◆ DATA EXCERPTS ◆
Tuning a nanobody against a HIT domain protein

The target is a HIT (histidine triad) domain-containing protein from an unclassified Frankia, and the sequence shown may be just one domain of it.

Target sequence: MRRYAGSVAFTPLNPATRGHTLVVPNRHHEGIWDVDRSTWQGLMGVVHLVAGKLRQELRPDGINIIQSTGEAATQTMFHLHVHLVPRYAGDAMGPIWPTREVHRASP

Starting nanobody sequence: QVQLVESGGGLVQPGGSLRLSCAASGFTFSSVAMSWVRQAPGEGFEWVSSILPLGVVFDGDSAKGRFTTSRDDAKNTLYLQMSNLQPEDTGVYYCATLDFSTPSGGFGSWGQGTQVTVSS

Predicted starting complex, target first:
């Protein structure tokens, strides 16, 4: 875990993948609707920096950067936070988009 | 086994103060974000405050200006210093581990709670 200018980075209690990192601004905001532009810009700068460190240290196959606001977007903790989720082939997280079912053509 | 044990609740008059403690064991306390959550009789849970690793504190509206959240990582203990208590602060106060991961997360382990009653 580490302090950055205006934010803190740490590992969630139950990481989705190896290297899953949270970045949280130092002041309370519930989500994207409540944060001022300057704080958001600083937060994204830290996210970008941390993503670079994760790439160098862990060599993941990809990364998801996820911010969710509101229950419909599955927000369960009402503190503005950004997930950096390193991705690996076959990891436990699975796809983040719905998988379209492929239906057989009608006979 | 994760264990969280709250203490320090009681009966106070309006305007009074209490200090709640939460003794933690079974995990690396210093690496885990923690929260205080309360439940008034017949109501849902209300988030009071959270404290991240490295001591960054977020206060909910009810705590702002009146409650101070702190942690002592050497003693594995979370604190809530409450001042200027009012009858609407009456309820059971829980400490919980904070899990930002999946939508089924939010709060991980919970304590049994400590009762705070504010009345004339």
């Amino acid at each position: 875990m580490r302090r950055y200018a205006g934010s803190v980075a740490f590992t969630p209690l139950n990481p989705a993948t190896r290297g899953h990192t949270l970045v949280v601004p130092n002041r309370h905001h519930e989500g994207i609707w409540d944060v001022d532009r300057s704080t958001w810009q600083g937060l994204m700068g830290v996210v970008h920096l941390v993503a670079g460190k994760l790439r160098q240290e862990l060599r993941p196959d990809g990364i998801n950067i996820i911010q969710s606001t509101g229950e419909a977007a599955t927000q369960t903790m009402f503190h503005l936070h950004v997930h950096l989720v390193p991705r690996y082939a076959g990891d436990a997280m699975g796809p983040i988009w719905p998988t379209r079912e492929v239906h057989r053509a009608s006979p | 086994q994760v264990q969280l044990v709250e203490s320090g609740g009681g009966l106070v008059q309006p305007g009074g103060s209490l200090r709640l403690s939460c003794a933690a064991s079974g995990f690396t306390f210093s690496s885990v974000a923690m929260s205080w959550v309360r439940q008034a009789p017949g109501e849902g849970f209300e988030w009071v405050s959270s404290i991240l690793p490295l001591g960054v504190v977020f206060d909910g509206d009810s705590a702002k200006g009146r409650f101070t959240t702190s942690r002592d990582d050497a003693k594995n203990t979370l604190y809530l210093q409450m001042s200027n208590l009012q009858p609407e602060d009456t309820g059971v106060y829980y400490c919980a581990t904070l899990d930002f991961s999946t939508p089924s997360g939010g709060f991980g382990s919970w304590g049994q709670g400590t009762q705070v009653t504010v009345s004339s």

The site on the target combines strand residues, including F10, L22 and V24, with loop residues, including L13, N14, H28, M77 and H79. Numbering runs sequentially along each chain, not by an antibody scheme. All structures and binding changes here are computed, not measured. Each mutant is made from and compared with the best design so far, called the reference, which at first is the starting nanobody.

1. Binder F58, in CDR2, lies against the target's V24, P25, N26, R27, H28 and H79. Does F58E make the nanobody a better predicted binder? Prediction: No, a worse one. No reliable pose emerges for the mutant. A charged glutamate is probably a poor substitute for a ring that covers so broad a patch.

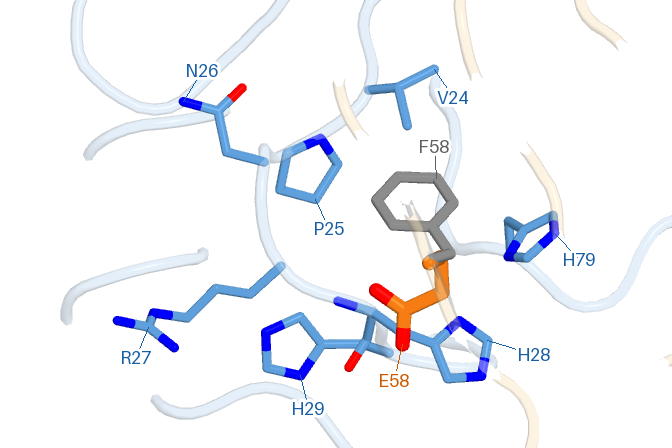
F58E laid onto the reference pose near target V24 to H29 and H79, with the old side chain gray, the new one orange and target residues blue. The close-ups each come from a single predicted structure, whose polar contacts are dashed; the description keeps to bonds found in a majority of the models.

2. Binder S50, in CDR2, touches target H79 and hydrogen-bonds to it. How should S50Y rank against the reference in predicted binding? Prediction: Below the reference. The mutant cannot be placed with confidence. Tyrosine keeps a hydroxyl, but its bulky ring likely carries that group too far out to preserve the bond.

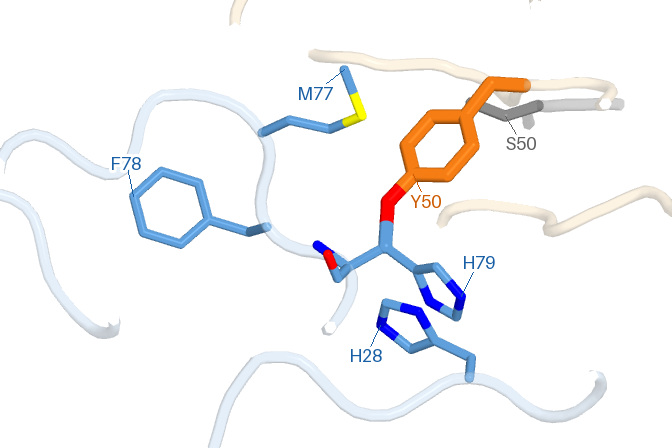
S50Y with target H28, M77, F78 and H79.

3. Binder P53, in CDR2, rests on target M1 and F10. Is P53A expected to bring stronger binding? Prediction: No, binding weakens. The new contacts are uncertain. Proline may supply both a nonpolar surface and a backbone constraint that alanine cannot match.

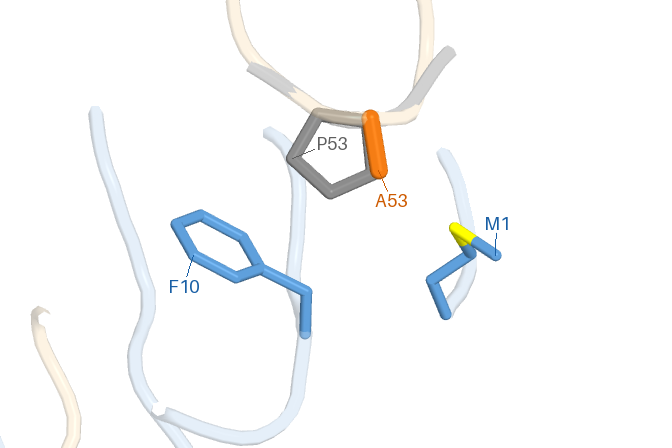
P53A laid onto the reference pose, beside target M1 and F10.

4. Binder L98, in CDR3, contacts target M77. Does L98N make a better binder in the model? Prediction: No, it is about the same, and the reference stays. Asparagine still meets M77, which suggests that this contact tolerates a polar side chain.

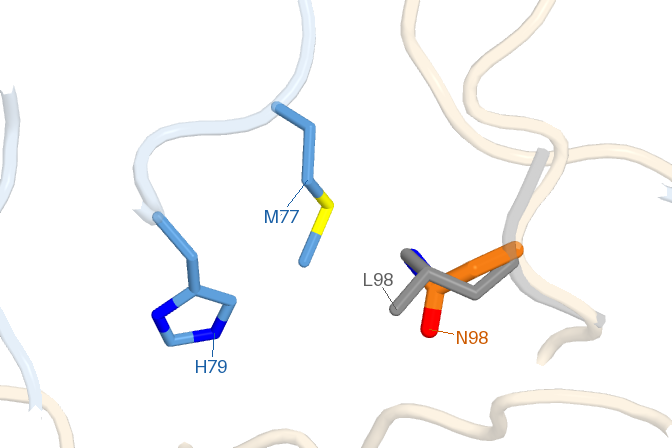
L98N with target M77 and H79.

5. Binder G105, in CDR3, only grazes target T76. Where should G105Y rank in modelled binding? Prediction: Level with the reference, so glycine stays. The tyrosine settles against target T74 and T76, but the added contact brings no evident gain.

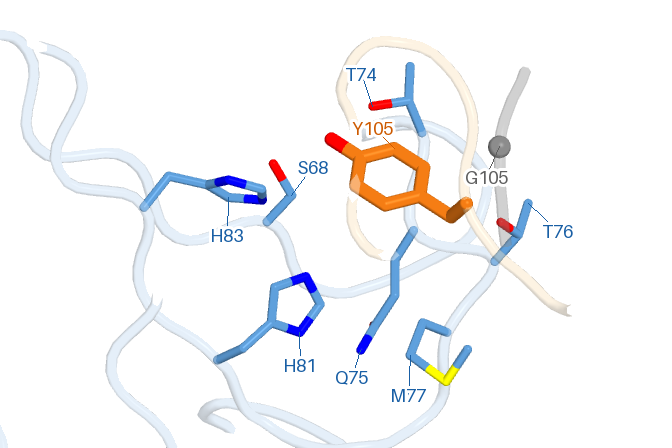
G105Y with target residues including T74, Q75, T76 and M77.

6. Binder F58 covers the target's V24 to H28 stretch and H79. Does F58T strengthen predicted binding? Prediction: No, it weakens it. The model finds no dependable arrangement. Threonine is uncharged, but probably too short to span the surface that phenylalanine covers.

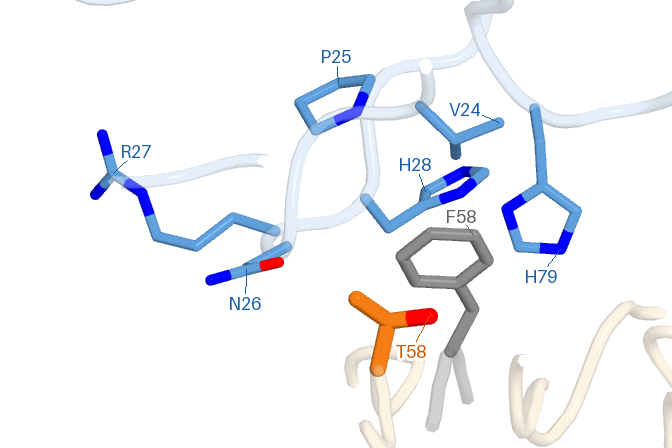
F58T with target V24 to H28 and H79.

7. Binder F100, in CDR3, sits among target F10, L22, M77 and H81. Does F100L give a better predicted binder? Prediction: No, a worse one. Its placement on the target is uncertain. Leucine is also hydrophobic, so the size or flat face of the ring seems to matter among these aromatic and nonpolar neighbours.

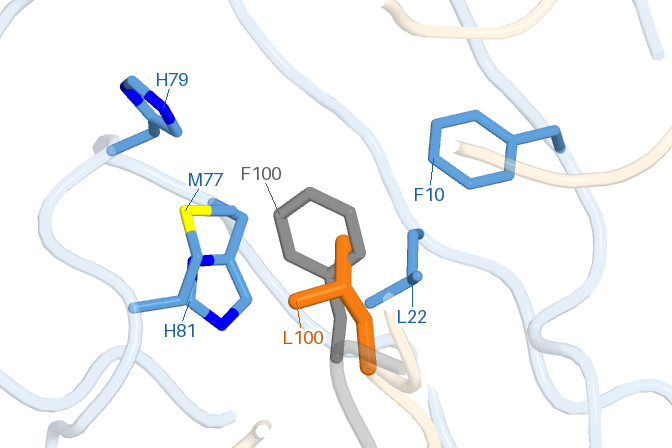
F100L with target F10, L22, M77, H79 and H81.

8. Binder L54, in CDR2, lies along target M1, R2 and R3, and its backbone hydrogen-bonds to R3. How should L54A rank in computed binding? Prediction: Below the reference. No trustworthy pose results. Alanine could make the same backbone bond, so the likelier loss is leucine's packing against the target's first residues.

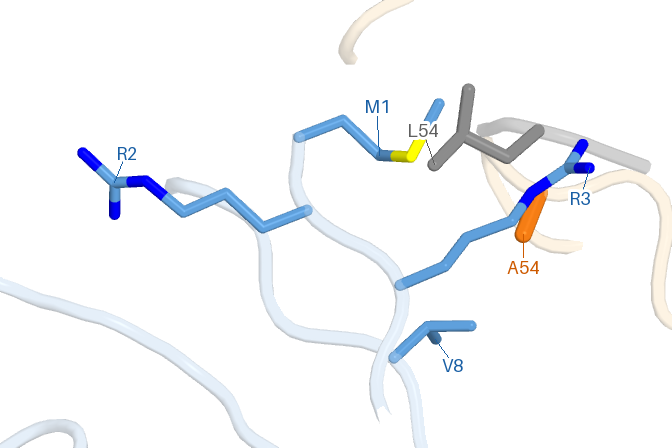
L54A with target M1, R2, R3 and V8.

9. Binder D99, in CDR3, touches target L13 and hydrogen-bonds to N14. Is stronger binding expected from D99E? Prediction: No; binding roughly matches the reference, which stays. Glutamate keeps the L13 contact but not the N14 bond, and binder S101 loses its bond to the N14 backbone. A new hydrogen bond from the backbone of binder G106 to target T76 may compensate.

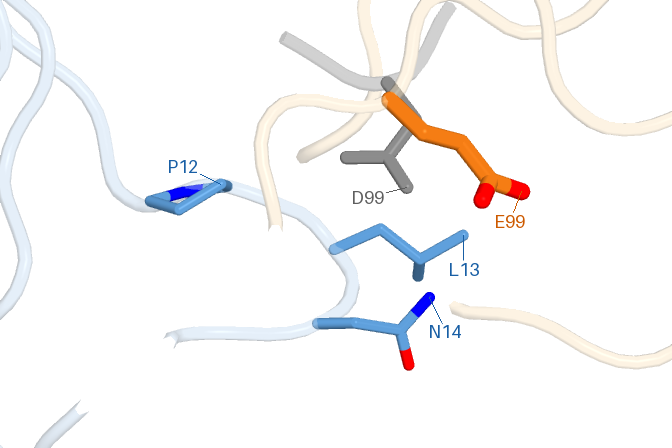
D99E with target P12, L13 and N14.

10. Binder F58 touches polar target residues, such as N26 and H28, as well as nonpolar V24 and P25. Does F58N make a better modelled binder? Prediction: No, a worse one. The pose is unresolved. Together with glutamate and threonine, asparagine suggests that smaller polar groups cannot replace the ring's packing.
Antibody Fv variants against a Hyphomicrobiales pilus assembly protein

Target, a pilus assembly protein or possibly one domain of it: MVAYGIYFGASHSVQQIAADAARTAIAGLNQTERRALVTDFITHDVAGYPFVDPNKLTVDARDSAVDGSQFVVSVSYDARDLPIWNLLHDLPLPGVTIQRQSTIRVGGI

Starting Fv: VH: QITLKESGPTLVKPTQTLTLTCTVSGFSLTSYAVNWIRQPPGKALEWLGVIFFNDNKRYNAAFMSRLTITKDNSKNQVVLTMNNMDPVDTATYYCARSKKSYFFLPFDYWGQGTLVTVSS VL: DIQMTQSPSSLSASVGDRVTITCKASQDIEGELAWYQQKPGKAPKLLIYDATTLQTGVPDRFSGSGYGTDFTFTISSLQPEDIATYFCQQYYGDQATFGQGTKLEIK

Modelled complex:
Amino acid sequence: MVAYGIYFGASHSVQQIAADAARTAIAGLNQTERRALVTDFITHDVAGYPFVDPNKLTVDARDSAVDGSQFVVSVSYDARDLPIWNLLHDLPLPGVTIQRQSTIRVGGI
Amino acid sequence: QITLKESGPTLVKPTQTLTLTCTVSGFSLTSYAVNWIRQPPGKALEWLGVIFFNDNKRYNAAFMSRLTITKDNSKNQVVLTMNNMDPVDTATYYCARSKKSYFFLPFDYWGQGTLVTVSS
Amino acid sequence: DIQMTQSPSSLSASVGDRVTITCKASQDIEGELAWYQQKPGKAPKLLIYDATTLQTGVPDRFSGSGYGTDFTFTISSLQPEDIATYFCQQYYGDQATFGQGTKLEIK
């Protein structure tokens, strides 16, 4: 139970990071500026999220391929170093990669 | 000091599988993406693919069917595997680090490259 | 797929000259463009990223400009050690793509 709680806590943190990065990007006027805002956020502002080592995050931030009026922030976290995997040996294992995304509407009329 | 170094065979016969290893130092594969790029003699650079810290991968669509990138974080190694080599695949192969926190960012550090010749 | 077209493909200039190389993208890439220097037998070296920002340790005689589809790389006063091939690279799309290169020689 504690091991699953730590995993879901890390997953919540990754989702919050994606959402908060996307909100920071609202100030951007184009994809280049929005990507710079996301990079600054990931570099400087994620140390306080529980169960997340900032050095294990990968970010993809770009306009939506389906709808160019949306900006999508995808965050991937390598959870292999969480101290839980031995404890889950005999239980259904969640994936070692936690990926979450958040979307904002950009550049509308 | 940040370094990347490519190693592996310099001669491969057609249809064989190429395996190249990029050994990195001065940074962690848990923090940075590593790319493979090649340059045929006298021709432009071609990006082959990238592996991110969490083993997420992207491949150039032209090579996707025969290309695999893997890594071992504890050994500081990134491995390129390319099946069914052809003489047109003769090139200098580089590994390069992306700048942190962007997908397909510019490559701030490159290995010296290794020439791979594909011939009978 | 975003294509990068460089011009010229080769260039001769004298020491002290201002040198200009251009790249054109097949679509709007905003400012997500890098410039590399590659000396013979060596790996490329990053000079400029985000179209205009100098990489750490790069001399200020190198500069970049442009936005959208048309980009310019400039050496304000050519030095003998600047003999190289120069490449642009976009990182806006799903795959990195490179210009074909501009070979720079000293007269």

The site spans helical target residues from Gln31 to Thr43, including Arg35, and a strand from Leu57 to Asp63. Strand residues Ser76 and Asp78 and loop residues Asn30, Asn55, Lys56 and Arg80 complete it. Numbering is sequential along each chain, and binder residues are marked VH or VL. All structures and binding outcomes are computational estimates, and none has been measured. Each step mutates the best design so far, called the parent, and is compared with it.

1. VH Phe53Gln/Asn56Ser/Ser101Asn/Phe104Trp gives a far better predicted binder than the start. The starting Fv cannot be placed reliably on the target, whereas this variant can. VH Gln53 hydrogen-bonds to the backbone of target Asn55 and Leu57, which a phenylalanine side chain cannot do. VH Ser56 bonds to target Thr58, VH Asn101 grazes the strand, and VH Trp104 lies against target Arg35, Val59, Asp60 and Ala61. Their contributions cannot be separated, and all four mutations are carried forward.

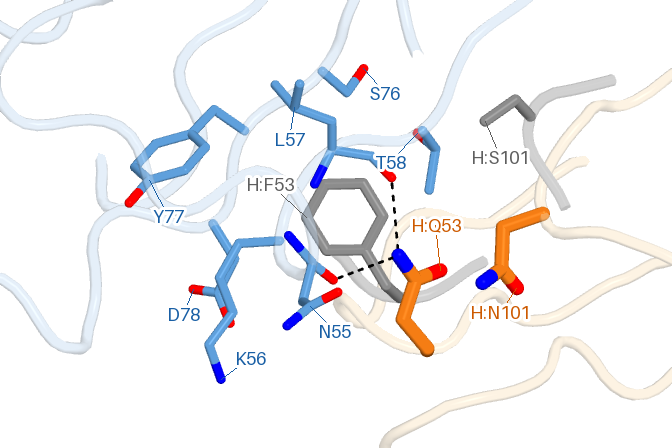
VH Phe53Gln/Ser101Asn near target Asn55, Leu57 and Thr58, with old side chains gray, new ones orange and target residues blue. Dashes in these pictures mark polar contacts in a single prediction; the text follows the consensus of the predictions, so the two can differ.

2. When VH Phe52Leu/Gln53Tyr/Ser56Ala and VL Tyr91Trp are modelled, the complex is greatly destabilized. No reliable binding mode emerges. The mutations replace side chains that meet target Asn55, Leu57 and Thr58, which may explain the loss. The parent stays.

◆ EXERCISE DETAILS ◆
Go to the line above that contains "F58E laid onto" and reproduce everything exactly from there through the line that contains "P53A laid onto", leaving out the pictures.

◆ REPLY TO THE TASK ◆
F58E laid onto the reference pose near target V24 to H29 and H79, with the old side chain gray, the new one orange and target residues blue. The close-ups each come from a single predicted structure, whose polar contacts are dashed; the description keeps to bonds found in a majority of the models.

2. Binder S50, in CDR2, touches target H79 and hydrogen-bonds to it. How should S50Y rank against the reference in predicted binding? Prediction: Below the reference. The mutant cannot be placed with confidence. Tyrosine keeps a hydroxyl, but its bulky ring likely carries that group too far out to preserve the bond.

S50Y with target H28, M77, F78 and H79.

3. Binder P53, in CDR2, rests on target M1 and F10. Is P53A expected to bring stronger binding? Prediction: No, binding weakens. The new contacts are uncertain. Proline may supply both a nonpolar surface and a backbone constraint that alanine cannot match.

P53A laid onto the reference pose, beside target M1 and F10.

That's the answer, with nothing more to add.